Der prominente russische Oppositionelle liegt bereits seit Donnerstag im Koma. Zunächst wurde er in einem Krankenhaus in Sibirien versorgt, am Wochenende aber in die Charité überstellt. Erst nach stundenlangem Hin und Her hatten die Mediziner in Omsk am Freitag ihre Bedenken gegen einen Transport nach Deutschland fallen gelassen.
Einer der behandelnden Ärzte in Omsk sagte der Agentur Interfax zufolge, die Tests bei Nawalny auf Cholinesterasen seien negativ ausgefallen.
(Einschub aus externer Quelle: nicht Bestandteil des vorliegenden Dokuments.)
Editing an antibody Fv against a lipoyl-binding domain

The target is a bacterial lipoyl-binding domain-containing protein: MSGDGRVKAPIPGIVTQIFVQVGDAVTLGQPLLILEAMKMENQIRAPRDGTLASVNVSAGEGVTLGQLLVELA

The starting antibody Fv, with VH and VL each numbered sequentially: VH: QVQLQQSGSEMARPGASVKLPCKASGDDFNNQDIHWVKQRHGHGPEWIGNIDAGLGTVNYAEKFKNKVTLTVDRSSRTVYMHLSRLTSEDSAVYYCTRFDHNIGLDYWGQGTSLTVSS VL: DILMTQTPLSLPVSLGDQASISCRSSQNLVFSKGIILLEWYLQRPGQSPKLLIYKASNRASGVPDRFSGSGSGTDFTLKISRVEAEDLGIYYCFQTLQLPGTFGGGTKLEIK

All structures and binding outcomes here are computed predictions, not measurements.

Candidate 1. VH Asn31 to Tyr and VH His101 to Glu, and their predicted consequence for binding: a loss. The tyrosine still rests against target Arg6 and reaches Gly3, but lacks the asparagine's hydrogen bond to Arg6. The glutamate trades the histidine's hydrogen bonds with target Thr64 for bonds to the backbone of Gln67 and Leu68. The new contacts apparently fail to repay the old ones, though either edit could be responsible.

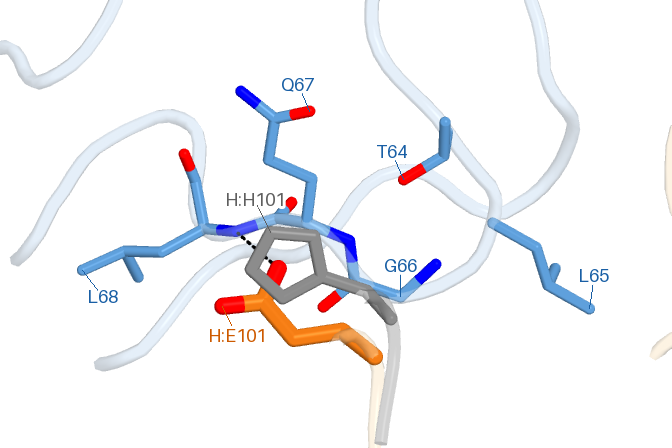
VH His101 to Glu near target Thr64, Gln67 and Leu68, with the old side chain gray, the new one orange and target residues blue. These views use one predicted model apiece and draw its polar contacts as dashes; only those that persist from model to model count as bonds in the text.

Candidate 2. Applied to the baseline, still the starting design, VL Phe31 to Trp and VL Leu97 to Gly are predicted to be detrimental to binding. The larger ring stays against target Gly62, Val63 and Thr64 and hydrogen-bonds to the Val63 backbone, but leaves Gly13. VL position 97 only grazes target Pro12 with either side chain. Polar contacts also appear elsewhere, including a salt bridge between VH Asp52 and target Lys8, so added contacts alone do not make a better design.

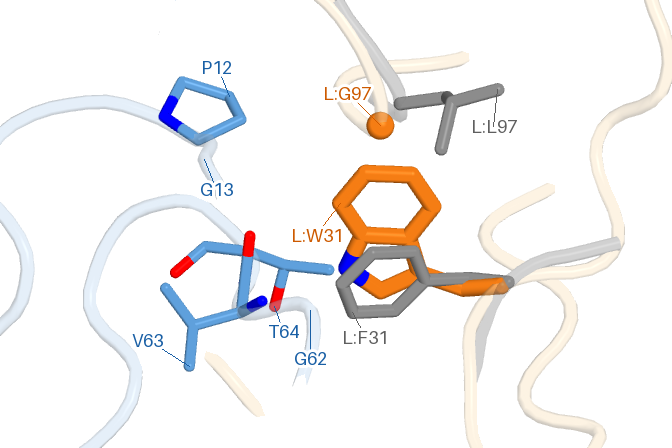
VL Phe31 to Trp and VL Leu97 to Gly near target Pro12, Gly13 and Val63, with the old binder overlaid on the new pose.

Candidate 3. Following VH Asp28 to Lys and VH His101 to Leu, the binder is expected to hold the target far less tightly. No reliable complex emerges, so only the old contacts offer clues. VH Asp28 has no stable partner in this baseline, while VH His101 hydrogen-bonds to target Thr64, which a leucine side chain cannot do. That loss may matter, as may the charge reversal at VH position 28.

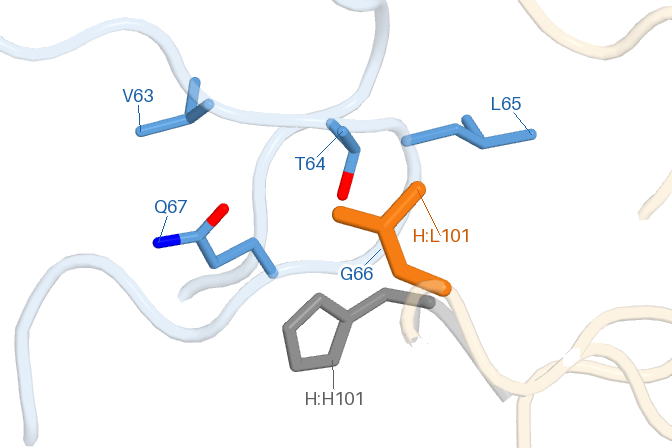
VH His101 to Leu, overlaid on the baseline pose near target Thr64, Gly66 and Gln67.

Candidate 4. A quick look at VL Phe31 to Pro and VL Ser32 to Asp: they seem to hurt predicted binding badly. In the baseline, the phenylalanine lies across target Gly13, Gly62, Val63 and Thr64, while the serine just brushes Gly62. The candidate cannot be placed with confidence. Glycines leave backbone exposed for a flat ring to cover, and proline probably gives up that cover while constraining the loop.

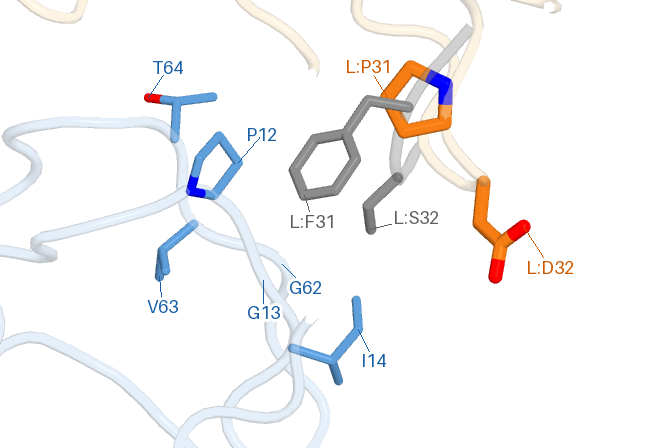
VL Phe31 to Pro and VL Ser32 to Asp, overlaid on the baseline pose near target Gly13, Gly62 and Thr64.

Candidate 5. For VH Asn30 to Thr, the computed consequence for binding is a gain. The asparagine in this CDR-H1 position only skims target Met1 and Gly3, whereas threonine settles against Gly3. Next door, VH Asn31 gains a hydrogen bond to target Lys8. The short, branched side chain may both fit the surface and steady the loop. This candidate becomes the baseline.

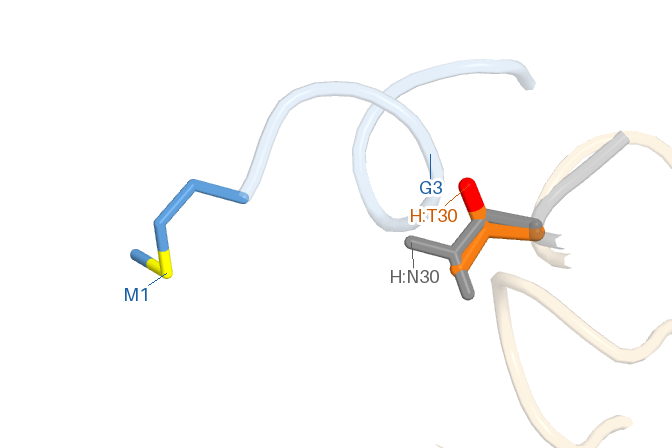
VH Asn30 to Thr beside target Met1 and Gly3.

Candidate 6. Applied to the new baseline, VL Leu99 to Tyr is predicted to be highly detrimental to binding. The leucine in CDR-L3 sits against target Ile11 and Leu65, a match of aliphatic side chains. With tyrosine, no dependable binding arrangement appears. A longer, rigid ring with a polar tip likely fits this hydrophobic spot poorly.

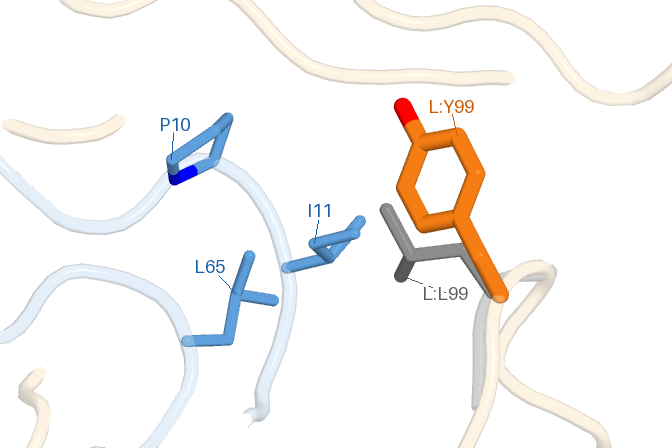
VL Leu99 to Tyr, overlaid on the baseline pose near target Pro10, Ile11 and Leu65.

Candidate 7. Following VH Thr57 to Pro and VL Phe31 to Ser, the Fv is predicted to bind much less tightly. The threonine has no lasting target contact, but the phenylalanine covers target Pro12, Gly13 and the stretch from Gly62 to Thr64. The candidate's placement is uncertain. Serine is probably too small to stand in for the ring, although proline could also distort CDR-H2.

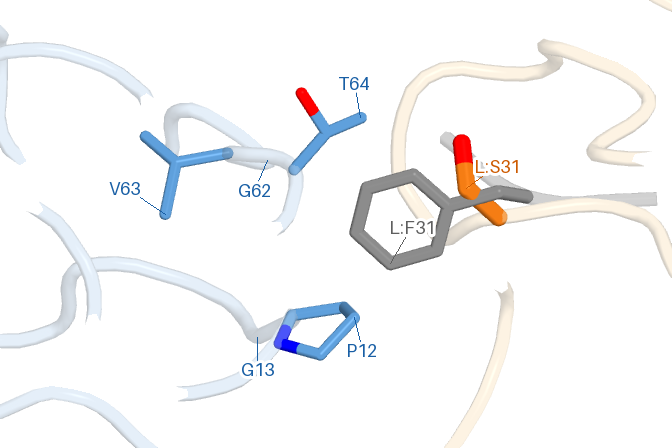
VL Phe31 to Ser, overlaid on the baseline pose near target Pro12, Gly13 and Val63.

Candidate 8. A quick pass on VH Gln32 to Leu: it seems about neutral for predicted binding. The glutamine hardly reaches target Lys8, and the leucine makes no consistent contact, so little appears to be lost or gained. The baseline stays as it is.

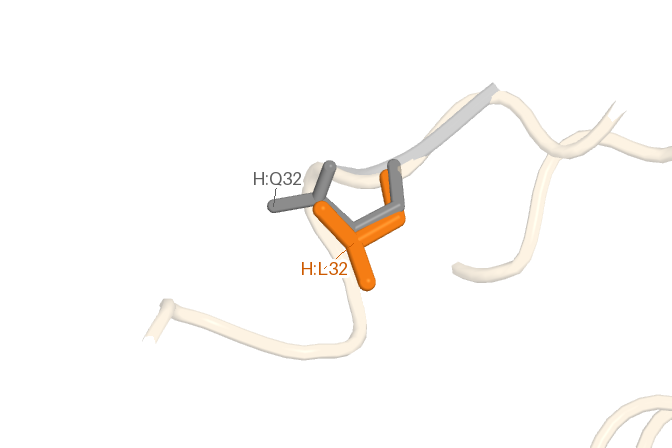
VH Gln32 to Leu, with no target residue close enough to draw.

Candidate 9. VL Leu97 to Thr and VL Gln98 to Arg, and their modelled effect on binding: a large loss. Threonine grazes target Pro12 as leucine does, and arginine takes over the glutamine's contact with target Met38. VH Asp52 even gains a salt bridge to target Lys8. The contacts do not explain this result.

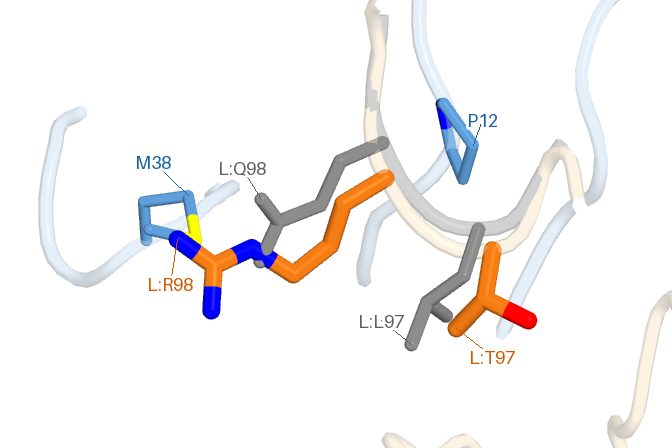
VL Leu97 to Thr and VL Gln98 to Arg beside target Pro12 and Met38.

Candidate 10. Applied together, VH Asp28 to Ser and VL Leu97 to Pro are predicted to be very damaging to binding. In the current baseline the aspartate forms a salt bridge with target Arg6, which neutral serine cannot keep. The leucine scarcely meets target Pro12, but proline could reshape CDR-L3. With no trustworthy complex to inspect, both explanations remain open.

Er sei auf verschiedene Betäubungsmittel und andere synthetische Substanzen hin untersucht worden.
Die russischen Ärzte hatten zunächst von Stoffwechselproblemen gesprochen. Für eine Vergiftung, wie sie sein engster Kreis bereits vermutet hatte, gebe es keine ausreichenden Belege, hieß es. Die Klinik in Omsk erklärte am Montag, dass sie die Ergebnisse der Labortests und anderer Proben ihren deutschen Kollegen zur Verfügung stellen wolle. MRT-Aufnahmen seien bereits an die Charité überreicht worden. Aus Berlin sei im Gegenzug ein Brief eingetroffen, in dem sich die Mediziner für die Zusammenarbeit bedankt hätten, teilten die Gesundheitsbehörden mit.
Noch immer sind die genauen Umstände des Falls unklar. Nawalny hatte bei einer Reise in Sibirien in einem Flugzeug unter Schmerzen das Bewusstsein verloren. Zudem wurde bekannt, dass er bei dem Aufenthalt in Sibirien von Sicherheitskräften beschattet worden sein soll.
In der Klinik wird er von Beamten des Bundeskriminalamts (BKA) bewacht. "Schließlich handelt es sich um einen Patienten, auf den mit einer gewissen Wahrscheinlichkeit ein Giftanschlag verübt worden ist", sagte Regierungssprecher Steffen Seibert am Montag in Berlin, noch bevor die Charité ihre Untersuchungsergebnisse bekannt gab.
Nawalnys Team warf den russischen Ärzten vor, unter Druck der Behörden agiert zu haben. Sie hätten "lange auf Zeit gespielt, bis das Gift wohl nicht mehr in Nawalnys Körper nachweisbar war", sagte Nawalnys Mitarbeiterin Ljubow Sobol dem "Spiegel".
Der CDU-Außenpolitiker Norbert Röttgen sagte dem "Spiegel": "Obwohl ein starker Verdacht schon bestand, ist die Gewissheit der Vergiftung schockierend und eine abstoßende Politik der russischen Führung." Die Politik der Vergiftung bestehe darin, Oppositionelle heimtückisch auszuschalten. "Jede Naivität und Verharmlosung, die immer wieder gerade auch in Deutschland gegenüber Russland empfohlen wird, ist deplatziert."